(Dataset excerpts)
******

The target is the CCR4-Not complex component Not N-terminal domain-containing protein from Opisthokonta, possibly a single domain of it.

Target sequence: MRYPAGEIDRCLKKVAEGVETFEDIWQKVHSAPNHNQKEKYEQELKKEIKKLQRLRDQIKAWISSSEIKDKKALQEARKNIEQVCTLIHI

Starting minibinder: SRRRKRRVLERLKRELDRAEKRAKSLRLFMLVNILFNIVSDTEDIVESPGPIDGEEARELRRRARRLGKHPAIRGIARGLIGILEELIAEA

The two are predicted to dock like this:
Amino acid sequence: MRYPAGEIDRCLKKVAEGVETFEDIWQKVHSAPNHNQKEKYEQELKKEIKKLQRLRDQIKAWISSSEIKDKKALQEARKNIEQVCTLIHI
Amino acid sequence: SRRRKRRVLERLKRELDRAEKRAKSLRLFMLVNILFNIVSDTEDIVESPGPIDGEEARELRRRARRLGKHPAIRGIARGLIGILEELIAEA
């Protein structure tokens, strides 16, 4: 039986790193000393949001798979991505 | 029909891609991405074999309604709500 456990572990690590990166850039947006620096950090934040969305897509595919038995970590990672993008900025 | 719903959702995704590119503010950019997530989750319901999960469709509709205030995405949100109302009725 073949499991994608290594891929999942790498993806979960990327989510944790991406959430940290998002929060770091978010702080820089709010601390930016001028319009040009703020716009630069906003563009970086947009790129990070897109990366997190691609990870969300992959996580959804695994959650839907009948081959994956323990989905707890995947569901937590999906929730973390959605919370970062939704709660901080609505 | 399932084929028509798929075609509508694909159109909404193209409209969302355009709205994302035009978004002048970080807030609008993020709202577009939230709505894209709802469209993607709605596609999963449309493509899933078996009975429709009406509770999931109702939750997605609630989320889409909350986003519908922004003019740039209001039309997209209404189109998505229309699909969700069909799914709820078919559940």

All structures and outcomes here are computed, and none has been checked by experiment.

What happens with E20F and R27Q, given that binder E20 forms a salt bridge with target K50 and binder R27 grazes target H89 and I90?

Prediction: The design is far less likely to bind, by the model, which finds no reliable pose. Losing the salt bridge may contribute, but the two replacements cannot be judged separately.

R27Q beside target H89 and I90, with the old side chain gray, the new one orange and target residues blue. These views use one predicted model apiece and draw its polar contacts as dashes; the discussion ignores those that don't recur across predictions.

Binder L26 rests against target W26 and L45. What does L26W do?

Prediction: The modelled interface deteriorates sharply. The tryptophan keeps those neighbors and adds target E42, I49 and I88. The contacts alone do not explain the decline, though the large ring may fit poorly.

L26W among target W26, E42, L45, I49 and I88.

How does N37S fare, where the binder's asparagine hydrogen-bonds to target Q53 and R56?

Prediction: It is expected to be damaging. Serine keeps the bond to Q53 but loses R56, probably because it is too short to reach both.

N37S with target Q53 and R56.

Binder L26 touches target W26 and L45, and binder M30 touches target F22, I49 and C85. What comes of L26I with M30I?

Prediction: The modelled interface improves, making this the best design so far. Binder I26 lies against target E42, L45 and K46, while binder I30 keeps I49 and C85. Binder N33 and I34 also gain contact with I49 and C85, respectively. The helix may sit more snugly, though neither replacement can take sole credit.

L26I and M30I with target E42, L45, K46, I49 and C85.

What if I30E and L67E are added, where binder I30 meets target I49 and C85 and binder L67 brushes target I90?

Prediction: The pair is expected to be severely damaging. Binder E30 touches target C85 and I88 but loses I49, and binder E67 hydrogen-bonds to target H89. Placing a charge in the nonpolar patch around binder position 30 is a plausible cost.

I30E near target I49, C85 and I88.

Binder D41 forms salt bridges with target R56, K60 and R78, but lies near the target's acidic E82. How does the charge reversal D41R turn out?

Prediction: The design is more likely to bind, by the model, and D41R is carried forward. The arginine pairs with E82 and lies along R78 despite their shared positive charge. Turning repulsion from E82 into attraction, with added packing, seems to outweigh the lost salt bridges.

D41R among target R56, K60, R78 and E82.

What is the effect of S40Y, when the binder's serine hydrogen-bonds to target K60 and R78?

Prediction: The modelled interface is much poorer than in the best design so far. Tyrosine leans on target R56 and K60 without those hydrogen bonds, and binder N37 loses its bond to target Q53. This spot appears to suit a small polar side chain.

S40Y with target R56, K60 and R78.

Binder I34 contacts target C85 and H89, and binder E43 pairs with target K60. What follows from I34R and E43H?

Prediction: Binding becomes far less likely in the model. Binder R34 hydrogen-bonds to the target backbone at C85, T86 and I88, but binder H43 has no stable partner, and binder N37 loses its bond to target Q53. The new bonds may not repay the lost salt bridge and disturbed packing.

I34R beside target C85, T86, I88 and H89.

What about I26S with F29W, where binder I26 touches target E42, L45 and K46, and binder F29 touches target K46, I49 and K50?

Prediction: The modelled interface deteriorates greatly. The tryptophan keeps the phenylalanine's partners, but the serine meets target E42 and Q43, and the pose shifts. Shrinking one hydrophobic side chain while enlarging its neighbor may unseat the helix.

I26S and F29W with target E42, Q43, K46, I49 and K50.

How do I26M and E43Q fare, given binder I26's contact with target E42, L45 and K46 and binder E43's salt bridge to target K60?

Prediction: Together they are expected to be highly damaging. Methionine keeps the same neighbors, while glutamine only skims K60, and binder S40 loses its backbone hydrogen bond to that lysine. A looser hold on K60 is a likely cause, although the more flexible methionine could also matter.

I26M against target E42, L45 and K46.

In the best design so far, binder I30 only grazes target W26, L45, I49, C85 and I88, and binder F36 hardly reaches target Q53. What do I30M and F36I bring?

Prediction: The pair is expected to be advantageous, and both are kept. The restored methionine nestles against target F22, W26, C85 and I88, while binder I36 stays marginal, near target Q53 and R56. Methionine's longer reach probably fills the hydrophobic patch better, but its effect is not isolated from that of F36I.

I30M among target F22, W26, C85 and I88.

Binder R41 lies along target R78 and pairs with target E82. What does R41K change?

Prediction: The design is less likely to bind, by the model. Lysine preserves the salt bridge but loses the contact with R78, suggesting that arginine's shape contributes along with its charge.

******

• Task
When a line in the records above contains the word "given", copy it.

• Response area
What happens with E20F and R27Q, given that binder E20 forms a salt bridge with target K50 and binder R27 grazes target H89 and I90?
How do I26M and E43Q fare, given binder I26's contact with target E42, L45 and K46 and binder E43's salt bridge to target K60?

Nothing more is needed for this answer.